Records from a data collection:
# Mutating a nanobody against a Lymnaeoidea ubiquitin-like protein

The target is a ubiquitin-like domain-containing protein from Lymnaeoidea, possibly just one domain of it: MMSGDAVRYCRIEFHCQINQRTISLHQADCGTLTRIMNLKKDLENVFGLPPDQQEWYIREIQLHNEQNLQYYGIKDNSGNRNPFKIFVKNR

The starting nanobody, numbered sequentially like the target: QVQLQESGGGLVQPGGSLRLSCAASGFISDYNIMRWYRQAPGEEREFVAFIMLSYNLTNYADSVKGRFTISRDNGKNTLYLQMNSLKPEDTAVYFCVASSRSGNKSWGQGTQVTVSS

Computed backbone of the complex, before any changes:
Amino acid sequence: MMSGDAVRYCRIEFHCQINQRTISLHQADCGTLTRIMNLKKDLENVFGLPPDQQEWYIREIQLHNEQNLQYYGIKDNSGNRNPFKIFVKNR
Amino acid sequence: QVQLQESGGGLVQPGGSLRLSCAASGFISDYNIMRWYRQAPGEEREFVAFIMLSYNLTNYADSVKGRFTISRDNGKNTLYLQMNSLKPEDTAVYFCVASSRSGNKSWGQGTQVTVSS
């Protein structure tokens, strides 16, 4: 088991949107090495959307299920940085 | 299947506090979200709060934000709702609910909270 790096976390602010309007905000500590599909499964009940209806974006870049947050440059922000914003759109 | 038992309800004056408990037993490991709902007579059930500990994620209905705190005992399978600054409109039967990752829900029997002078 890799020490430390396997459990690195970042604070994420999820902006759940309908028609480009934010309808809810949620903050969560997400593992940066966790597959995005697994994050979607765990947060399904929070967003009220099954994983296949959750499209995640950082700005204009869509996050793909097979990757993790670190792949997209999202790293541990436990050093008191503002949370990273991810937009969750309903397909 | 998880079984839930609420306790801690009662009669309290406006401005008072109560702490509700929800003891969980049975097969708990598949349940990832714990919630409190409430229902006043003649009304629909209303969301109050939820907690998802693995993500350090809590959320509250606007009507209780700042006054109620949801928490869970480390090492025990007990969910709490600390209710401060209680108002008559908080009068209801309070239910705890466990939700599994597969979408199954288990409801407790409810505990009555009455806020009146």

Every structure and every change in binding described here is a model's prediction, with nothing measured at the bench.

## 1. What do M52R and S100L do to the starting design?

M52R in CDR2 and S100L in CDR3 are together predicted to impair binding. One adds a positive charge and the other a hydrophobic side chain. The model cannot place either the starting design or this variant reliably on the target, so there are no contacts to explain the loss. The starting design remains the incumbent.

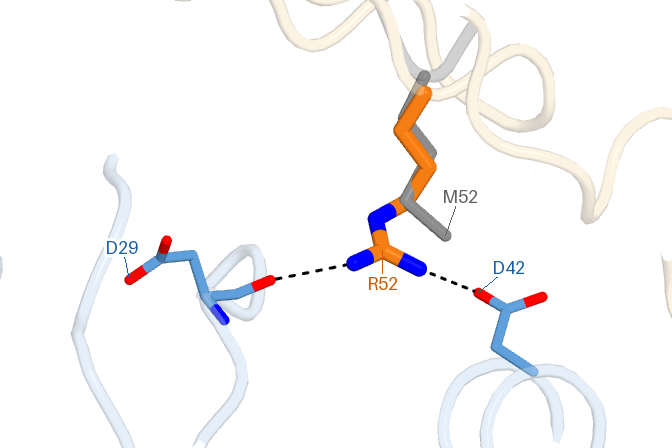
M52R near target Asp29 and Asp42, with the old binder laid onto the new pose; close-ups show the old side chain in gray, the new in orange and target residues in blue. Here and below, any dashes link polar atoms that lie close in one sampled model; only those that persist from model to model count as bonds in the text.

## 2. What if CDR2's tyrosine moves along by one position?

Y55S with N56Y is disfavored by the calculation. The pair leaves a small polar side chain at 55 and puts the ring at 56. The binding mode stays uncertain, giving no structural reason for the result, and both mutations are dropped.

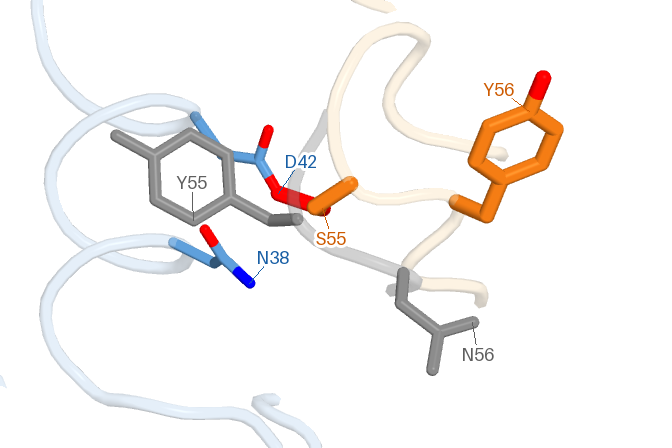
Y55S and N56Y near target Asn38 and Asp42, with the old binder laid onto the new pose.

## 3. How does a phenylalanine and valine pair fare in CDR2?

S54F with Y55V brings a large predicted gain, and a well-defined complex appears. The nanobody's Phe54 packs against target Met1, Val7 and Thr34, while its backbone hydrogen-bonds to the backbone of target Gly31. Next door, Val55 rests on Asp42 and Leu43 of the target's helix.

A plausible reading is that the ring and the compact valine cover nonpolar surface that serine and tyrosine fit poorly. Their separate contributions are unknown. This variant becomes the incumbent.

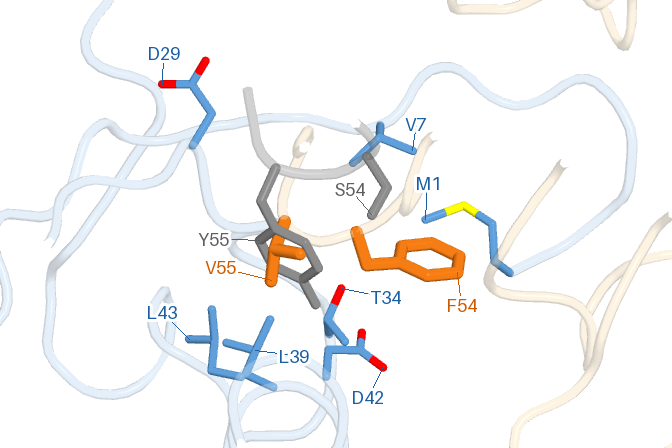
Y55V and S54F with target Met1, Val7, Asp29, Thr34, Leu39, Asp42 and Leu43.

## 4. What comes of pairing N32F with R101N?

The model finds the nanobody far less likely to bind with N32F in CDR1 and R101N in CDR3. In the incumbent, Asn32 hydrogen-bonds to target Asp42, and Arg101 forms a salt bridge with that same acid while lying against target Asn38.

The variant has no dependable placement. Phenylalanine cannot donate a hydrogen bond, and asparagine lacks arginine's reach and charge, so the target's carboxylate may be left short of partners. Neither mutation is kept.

§ **Exercise brief**
Looking at the records above, return exactly the lines from the line with "## 4. What comes of pairing N32F with R101N?" to the line with "The model finds", both ends included.

§ **Worked solution**
## 4. What comes of pairing N32F with R101N?

The model finds the nanobody far less likely to bind with N32F in CDR1 and R101N in CDR3. In the incumbent, Asn32 hydrogen-bonds to target Asp42, and Arg101 forms a salt bridge with that same acid while lying against target Asn38.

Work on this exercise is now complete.